*YOUR TASK*:
Start at the first line of the listing below. Write out each line exactly, stopping after the one that contains "Computed backbone of".

*DATASET EXCERPTS*:
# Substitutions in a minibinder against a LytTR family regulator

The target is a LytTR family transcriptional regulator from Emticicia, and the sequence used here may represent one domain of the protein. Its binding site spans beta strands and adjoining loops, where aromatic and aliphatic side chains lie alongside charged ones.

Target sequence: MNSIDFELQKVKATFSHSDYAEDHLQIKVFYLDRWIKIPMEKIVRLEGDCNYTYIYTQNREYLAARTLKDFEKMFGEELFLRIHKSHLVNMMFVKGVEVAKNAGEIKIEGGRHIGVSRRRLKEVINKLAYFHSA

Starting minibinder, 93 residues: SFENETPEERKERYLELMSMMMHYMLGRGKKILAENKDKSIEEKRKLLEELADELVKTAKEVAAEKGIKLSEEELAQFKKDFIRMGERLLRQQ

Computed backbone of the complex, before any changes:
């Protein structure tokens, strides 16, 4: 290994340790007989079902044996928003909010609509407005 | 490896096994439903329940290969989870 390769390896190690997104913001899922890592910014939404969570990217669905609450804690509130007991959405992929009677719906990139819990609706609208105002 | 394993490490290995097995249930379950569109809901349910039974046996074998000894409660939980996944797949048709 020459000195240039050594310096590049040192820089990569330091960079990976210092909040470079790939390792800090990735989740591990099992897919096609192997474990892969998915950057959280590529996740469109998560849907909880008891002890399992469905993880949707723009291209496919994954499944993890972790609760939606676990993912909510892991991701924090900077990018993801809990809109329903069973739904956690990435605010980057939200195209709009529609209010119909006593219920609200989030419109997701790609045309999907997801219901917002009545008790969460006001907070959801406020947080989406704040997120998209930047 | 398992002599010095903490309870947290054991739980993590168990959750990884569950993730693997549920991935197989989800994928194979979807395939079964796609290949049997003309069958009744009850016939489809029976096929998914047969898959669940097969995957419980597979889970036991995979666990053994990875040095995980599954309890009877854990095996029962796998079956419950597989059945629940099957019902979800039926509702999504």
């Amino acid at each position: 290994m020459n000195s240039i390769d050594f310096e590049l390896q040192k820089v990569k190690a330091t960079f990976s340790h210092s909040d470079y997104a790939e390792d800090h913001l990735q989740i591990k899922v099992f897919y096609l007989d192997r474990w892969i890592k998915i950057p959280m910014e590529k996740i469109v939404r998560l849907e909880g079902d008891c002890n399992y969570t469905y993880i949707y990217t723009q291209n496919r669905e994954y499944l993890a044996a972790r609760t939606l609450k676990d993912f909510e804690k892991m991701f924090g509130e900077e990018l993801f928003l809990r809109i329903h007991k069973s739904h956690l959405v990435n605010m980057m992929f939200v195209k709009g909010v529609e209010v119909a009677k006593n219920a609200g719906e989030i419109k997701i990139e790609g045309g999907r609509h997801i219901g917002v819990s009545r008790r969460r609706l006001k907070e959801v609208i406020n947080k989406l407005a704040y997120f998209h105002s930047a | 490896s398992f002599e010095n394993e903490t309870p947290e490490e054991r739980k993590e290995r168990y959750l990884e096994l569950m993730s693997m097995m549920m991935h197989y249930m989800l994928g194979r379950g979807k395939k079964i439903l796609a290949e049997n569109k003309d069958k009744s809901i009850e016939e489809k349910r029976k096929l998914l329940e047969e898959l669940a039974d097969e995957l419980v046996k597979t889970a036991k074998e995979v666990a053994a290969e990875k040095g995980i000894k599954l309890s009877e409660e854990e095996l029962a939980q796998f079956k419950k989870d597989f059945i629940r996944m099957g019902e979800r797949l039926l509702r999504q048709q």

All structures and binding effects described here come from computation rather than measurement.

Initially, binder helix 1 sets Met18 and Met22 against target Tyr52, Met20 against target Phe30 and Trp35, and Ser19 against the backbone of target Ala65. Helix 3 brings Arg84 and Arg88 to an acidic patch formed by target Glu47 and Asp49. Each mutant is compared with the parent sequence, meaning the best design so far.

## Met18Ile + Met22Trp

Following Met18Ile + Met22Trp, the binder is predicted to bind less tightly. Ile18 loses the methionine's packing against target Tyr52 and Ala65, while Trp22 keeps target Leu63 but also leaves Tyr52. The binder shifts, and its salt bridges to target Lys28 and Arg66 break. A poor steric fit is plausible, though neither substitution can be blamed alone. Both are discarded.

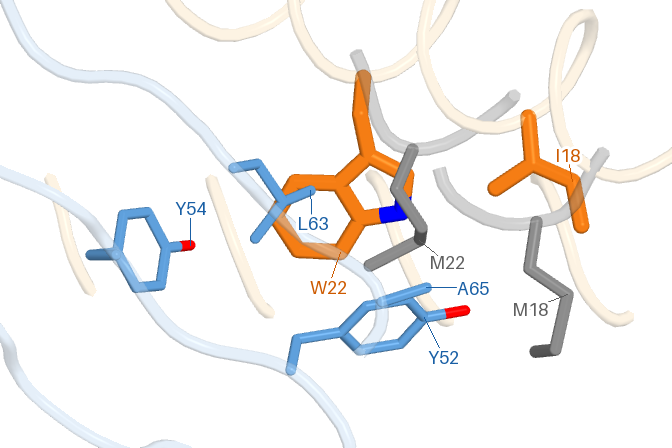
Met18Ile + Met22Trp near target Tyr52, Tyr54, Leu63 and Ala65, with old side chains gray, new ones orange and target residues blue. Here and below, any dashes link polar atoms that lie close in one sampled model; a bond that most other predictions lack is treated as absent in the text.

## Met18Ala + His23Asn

*TASK RESULT*:
# Substitutions in a minibinder against a LytTR family regulator

The target is a LytTR family transcriptional regulator from Emticicia, and the sequence used here may represent one domain of the protein. Its binding site spans beta strands and adjoining loops, where aromatic and aliphatic side chains lie alongside charged ones.

Target sequence: MNSIDFELQKVKATFSHSDYAEDHLQIKVFYLDRWIKIPMEKIVRLEGDCNYTYIYTQNREYLAARTLKDFEKMFGEELFLRIHKSHLVNMMFVKGVEVAKNAGEIKIEGGRHIGVSRRRLKEVINKLAYFHSA

Starting minibinder, 93 residues: SFENETPEERKERYLELMSMMMHYMLGRGKKILAENKDKSIEEKRKLLEELADELVKTAKEVAAEKGIKLSEEELAQFKKDFIRMGERLLRQQ

Computed backbone of the complex, before any changes:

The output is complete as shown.